No “both sides” or “pizzazz” analysis here
by digby
When it comes to media criticism, nobody does it better than Margaret Sullivan, formerly of the NY Times and now at the Washington Post. As expected, her analysis of the impeachment coverage is right on. Quoting a woman named Carol, she first points out first the obvious point that the central problem we face is that a good number of people just no longer believe in facts. Then she reminds her readers of a test she laid out for the media to deal with that:
Their test was to cover the impeachment proceedings without getting mired in the usual traps: false equivalence; distraction by presidential stunt; rampant speculation; the use of squishy language; and what I called Barr-Letter Syndrome, a reference to the way the mainstream press allowed Attorney General William Barr last spring to mischaracterize the findings of the Mueller report.
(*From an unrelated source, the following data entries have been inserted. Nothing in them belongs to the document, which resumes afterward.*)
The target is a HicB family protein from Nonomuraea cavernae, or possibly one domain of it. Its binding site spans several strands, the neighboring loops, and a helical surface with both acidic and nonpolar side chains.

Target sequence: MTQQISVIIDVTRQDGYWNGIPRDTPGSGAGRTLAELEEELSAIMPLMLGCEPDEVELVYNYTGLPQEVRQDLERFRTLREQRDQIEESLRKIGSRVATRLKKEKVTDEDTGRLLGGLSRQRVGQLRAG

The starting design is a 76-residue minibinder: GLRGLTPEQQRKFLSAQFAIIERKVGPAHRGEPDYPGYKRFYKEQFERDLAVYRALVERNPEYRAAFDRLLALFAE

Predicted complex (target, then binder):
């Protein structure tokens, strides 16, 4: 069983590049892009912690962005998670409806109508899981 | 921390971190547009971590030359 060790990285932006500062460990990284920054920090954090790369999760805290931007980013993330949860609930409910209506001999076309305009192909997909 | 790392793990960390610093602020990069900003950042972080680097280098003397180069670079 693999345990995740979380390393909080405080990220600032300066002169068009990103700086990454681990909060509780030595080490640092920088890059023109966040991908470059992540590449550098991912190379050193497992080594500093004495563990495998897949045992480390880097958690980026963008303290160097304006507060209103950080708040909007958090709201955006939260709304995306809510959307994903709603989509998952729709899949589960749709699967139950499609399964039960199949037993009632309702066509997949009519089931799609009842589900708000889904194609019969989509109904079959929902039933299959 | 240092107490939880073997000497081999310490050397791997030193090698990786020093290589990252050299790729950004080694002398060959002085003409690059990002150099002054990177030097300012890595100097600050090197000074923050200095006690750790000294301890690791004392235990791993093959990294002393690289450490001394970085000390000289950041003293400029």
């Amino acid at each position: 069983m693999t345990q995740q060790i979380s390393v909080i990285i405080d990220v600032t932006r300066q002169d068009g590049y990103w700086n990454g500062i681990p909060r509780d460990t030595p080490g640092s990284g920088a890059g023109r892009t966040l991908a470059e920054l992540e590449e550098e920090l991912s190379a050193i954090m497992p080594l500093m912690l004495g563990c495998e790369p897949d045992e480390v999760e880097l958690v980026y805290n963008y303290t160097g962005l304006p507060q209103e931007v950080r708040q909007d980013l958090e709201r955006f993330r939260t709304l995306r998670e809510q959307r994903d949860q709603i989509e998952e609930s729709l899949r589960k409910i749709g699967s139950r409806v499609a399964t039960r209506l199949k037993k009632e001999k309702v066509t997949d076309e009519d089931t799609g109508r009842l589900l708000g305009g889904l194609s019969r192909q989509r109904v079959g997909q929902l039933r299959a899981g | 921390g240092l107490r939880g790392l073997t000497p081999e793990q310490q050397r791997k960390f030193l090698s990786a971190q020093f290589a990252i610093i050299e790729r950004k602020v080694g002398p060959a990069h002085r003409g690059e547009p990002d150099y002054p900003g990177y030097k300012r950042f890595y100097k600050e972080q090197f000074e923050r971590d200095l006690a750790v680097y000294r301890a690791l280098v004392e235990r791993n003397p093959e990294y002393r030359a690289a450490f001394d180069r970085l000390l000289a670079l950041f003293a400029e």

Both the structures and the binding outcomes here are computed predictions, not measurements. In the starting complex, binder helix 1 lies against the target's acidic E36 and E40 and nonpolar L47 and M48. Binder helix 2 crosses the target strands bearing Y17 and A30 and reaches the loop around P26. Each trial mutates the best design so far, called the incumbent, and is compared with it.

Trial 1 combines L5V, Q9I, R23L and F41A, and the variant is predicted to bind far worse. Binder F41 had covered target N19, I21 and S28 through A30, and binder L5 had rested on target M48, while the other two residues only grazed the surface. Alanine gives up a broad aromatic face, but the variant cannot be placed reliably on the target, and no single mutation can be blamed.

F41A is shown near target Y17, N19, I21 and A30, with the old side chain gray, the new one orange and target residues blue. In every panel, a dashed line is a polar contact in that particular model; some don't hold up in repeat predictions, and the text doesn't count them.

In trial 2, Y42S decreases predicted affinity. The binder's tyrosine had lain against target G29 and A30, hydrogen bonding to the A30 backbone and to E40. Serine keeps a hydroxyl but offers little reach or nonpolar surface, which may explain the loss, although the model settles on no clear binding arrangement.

Now that Trump has been impeached, it’s not possible to say that the mainstream media has earned anything close to an A.
Nor did they flunk out.
There was a ton of coverage. But as Sullivan points out it wasn’t easy to get to the facts, much less the truth though all that verbiage.
We try to do what we can here to follow the news cycle and do some analysis you might not always hear everywhere else. There’s a lot to keep track of. But I can guarantee you will never see me or any of the contributors writing fatuous “both sides” analysis or “pizzazz” theater criticism.